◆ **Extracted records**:
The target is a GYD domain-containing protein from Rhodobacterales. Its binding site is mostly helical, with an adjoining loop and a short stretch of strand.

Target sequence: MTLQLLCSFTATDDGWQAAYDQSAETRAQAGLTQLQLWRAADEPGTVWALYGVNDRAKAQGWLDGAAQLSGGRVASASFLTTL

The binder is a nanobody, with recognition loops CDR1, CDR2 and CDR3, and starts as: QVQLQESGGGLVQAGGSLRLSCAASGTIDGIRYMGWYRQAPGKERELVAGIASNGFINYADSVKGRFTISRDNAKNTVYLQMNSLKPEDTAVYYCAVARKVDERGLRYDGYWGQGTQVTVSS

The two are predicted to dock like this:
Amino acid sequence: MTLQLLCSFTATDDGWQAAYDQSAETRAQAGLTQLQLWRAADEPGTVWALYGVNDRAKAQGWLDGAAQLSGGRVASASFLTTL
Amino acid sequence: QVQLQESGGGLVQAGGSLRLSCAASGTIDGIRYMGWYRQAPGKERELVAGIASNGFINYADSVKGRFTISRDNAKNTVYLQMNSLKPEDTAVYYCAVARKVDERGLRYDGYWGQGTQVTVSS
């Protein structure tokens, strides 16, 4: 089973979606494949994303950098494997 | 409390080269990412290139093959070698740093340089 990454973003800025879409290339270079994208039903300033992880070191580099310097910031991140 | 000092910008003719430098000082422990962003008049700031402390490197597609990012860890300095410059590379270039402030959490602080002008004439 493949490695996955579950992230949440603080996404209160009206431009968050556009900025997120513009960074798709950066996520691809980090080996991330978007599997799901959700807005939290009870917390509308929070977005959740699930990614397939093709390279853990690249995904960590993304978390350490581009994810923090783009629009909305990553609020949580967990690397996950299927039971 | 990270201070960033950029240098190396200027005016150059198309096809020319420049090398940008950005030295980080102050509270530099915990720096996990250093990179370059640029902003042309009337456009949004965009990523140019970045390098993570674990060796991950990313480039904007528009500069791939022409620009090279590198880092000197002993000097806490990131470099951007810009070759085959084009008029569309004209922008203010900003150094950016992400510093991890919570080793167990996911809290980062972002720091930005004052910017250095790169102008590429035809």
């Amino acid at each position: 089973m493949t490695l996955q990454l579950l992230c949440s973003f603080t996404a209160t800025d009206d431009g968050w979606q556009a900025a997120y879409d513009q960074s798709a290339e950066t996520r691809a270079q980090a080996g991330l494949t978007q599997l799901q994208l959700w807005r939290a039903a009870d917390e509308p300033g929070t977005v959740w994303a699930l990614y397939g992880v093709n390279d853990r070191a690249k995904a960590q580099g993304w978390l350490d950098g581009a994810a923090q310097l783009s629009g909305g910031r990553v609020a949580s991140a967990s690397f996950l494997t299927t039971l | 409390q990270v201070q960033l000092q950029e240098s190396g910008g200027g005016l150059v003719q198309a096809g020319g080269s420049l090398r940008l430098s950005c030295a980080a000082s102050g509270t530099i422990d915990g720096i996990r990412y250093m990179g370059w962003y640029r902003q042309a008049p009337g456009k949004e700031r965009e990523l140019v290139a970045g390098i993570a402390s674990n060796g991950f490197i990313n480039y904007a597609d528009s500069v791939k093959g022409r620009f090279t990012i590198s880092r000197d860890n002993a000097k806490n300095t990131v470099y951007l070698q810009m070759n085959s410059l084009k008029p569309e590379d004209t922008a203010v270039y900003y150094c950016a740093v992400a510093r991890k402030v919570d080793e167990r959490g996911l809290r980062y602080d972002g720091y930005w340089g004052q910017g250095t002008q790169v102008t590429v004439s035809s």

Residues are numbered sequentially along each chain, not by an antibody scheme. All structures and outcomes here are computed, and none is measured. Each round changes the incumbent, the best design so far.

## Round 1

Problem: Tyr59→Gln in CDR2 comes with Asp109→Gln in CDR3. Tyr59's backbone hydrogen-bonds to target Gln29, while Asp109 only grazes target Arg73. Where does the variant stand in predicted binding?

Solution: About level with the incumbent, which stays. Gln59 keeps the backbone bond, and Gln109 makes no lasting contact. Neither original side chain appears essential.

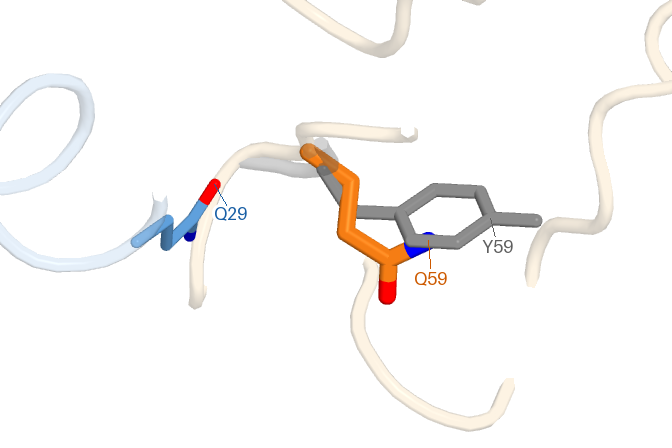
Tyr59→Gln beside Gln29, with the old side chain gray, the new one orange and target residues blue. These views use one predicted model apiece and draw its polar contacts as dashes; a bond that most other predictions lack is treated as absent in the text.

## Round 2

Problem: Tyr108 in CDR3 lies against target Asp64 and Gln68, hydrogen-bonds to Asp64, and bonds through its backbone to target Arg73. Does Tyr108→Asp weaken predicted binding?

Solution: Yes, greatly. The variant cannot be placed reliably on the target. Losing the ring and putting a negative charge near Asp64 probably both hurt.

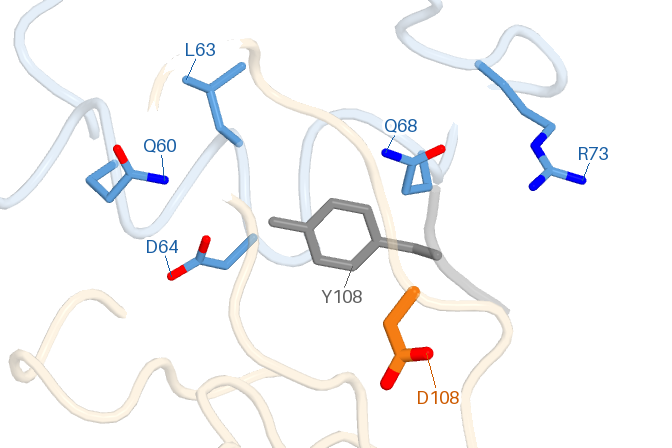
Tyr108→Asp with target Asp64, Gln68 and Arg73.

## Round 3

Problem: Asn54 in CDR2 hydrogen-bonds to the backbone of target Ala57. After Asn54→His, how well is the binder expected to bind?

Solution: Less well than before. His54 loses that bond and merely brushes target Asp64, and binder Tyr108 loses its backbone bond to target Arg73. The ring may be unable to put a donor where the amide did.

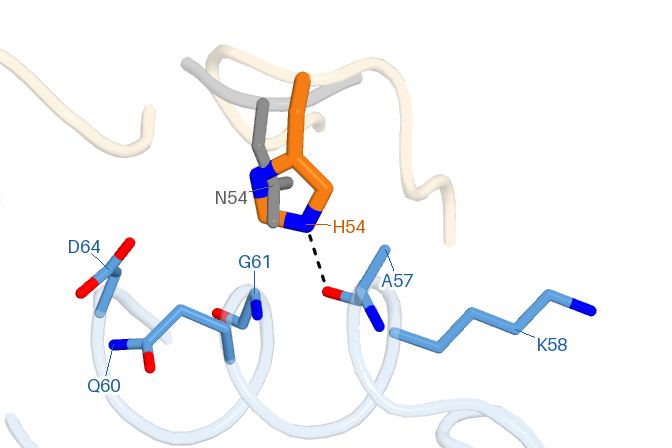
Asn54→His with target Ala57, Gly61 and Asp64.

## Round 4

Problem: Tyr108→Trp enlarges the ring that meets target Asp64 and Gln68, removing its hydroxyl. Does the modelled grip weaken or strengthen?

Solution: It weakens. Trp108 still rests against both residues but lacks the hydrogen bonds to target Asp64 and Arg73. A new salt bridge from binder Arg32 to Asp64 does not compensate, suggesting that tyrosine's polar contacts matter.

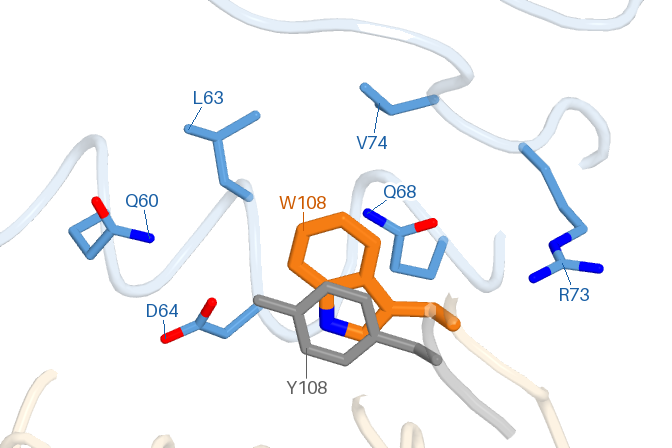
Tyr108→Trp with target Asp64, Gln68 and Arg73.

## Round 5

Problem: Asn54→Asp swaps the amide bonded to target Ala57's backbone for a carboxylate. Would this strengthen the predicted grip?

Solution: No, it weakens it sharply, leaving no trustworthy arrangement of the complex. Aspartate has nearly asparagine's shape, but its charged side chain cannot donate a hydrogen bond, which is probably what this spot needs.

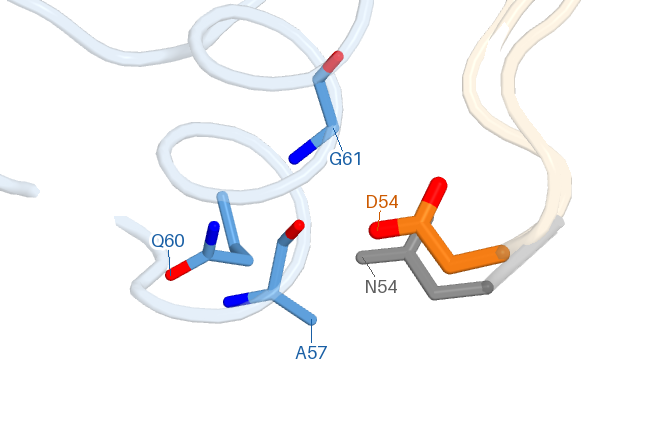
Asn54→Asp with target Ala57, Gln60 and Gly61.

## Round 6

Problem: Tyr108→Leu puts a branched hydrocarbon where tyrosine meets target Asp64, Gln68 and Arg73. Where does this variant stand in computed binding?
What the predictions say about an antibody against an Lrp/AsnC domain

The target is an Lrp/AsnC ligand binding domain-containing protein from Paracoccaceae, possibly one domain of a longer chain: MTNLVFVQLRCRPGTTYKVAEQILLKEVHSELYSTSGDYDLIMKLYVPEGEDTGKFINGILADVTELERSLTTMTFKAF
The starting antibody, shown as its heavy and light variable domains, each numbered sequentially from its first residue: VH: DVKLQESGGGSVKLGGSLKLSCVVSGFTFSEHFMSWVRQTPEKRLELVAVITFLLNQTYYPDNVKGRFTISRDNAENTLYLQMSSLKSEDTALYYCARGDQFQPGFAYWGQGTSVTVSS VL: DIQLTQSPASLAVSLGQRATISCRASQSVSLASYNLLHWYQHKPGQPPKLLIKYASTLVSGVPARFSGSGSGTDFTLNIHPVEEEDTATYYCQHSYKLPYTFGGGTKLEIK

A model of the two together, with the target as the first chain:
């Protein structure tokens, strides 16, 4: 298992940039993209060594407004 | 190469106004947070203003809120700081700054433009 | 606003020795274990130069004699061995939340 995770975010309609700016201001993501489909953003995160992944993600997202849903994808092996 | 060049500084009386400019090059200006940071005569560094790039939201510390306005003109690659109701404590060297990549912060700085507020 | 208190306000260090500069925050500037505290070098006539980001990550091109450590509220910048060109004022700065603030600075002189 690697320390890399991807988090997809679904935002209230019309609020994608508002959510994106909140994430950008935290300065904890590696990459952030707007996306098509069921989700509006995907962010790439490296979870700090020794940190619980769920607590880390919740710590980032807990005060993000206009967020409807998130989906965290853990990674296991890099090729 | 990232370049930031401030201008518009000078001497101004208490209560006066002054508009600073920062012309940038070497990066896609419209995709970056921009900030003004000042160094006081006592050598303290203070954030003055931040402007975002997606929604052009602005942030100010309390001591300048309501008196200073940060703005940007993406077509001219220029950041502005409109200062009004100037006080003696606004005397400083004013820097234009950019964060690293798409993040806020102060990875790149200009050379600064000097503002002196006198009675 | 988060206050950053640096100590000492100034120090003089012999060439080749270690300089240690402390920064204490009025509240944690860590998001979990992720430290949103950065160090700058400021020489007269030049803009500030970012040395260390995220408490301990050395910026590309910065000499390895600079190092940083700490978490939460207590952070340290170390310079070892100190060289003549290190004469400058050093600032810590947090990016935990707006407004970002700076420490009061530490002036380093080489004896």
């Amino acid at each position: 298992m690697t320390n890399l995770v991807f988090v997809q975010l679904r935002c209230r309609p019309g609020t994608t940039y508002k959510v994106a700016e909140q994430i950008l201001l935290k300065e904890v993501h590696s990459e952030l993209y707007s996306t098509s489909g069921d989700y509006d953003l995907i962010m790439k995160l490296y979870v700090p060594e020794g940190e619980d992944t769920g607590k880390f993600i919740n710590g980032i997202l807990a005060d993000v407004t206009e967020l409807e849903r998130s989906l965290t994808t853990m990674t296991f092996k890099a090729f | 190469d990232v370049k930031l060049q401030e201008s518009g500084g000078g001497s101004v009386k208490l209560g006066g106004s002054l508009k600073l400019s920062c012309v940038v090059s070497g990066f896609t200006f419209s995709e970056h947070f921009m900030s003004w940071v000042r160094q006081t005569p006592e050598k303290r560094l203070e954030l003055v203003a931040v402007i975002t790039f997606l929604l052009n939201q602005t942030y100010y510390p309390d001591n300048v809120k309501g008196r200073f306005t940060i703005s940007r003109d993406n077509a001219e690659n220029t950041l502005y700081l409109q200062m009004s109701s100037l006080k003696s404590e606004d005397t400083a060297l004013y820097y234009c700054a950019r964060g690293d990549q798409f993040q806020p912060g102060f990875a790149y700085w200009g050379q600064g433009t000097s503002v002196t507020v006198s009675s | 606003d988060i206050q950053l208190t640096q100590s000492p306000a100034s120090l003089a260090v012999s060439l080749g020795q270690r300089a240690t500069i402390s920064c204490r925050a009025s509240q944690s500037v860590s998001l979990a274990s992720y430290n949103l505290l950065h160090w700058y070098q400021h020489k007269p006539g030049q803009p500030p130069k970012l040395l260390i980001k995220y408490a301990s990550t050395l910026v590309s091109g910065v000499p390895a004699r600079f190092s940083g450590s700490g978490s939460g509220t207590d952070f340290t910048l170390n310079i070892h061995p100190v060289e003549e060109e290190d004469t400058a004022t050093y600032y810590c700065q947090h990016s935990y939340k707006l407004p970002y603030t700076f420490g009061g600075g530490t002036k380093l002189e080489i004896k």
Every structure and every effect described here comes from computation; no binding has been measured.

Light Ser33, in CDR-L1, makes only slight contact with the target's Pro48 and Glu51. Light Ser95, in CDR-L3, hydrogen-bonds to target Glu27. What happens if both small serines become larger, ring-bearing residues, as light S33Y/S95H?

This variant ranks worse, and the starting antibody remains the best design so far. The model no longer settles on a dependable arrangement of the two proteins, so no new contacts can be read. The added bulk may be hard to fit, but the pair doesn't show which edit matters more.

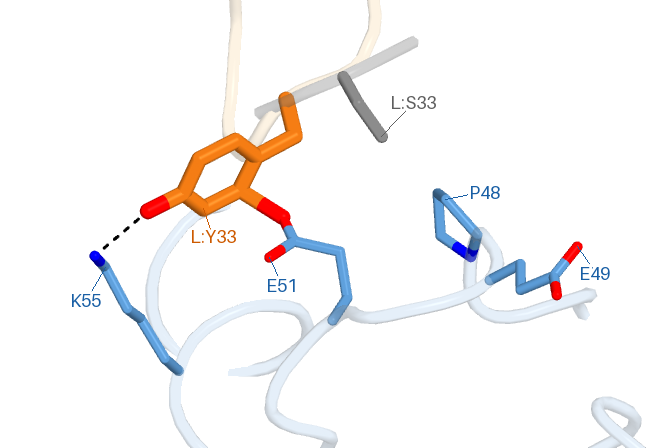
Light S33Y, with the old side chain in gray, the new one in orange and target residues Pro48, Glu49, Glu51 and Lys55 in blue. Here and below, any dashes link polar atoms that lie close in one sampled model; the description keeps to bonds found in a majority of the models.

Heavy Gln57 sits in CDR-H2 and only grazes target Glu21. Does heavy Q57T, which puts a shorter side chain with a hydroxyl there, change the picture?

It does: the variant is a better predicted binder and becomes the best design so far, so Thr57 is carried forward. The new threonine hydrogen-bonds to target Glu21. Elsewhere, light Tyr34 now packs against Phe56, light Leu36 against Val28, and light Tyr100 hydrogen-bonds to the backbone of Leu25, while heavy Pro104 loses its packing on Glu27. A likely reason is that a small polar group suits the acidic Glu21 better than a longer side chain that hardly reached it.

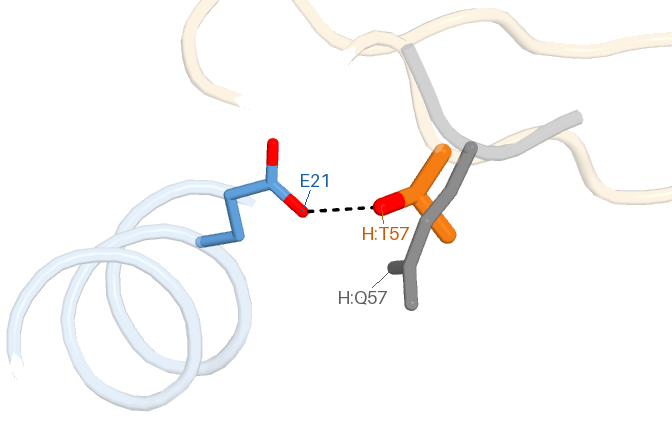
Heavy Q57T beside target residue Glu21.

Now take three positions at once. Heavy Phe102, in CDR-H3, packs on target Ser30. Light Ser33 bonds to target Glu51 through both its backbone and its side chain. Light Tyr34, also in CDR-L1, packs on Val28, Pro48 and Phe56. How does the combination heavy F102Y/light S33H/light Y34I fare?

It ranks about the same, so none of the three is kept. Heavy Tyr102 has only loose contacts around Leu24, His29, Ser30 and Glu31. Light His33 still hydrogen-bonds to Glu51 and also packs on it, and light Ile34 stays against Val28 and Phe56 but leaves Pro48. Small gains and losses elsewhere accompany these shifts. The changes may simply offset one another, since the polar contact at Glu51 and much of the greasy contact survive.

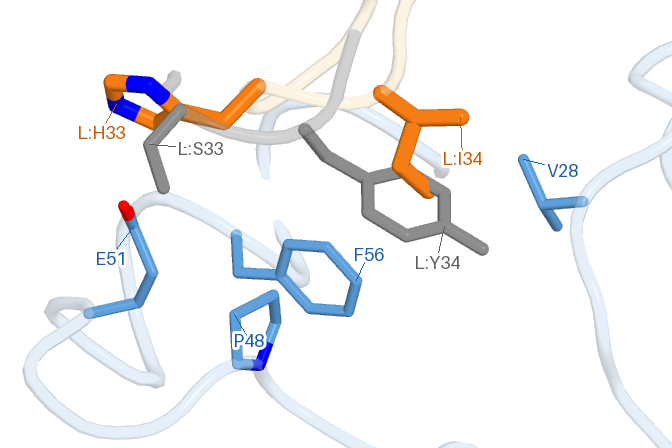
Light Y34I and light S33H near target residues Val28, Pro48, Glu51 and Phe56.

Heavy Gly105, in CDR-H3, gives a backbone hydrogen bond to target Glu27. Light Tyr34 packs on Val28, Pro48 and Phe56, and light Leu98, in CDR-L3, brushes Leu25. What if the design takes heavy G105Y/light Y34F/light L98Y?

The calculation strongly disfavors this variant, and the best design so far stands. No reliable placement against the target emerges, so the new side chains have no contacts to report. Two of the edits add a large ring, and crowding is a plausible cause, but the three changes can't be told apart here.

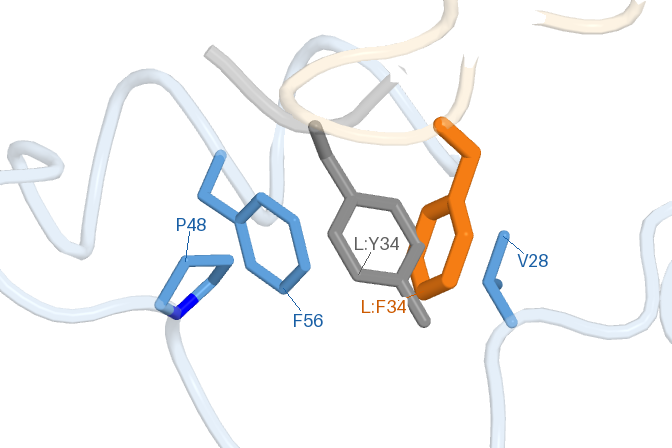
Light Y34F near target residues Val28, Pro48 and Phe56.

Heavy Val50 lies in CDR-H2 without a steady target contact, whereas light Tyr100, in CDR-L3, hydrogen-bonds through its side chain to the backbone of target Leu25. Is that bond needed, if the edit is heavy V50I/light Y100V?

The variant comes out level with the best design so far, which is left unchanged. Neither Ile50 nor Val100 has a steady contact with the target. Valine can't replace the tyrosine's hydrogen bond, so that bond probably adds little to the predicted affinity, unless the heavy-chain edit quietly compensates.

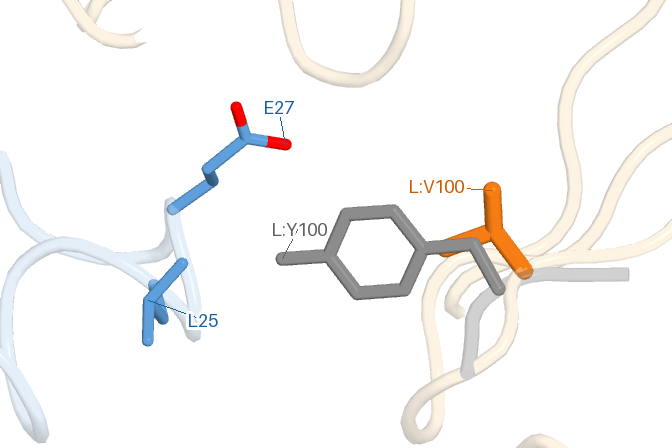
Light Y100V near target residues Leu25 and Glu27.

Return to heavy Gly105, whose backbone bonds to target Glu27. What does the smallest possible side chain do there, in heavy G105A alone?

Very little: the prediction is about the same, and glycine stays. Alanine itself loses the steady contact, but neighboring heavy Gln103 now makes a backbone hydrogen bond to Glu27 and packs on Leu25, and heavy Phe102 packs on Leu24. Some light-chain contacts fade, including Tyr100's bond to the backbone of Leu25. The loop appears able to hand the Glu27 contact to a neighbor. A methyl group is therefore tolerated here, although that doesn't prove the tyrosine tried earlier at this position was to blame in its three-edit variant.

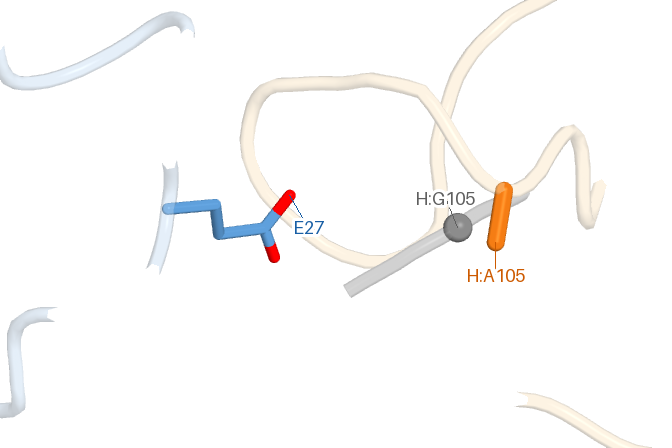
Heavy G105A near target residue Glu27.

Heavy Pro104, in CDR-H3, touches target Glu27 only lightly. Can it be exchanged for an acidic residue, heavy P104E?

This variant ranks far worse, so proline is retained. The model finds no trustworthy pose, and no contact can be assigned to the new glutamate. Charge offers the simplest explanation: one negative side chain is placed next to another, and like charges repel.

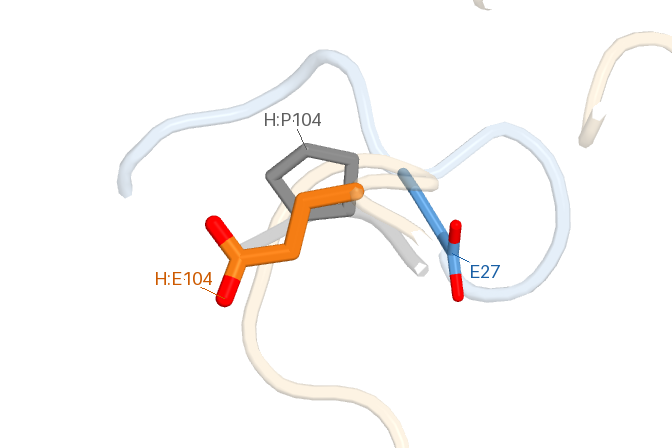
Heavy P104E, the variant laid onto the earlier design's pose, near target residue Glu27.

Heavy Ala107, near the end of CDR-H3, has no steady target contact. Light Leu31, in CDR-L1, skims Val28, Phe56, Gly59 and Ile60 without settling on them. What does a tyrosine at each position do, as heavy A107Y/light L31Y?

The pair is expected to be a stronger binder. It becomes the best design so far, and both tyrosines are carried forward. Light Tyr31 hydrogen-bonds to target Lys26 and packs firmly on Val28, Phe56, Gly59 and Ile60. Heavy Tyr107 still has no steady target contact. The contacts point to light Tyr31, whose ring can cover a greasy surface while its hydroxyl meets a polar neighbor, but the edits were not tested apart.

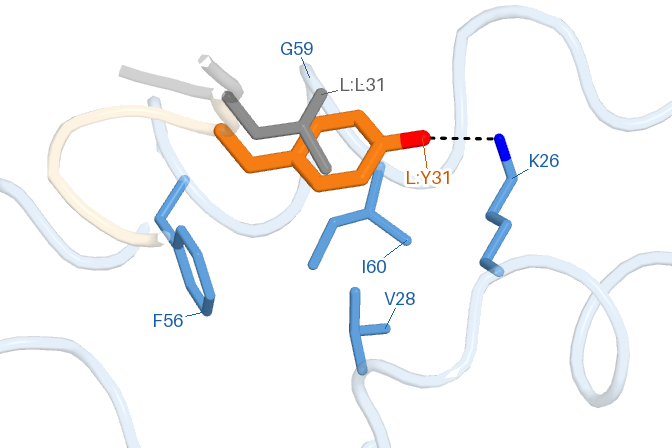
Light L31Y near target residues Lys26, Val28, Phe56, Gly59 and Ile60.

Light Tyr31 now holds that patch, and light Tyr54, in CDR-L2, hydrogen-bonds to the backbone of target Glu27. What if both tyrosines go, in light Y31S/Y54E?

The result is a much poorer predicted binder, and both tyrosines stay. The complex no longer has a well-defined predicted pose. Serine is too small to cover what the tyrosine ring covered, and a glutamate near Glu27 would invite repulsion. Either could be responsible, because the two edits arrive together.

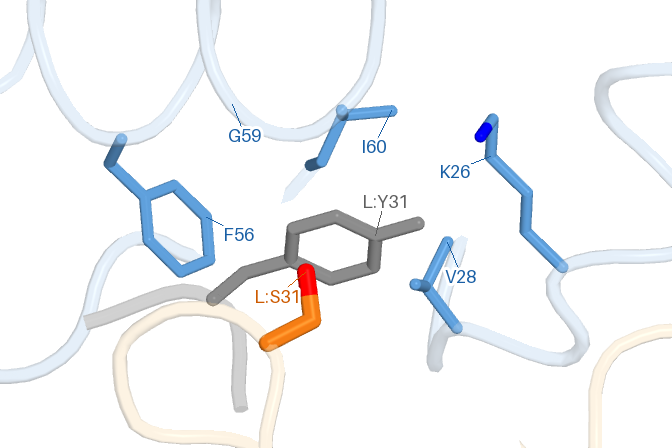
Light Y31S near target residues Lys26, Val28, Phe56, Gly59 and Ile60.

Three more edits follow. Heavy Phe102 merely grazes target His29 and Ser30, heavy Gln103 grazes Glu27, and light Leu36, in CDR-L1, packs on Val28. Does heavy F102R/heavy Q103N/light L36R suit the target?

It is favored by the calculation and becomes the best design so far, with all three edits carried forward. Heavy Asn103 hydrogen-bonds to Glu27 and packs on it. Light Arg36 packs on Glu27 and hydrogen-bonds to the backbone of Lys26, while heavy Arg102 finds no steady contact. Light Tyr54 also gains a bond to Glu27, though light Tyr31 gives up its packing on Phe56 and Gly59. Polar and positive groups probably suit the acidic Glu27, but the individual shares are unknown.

◆ **TASK TO COMPLETE**: Whenever the string "MTLQLLCSFTATDDGWQAAYDQSAETRAQAGLTQLQLWRAADEPGTVWALYGVNDRAKAQGWLDGAAQLSGGRVASASFLTTL" occurs in a line of the entries above, copy that line.

◆ **OUTPUT FOR THIS TASK**:
Target sequence: MTLQLLCSFTATDDGWQAAYDQSAETRAQAGLTQLQLWRAADEPGTVWALYGVNDRAKAQGWLDGAAQLSGGRVASASFLTTL
Amino acid sequence: MTLQLLCSFTATDDGWQAAYDQSAETRAQAGLTQLQLWRAADEPGTVWALYGVNDRAKAQGWLDGAAQLSGGRVASASFLTTL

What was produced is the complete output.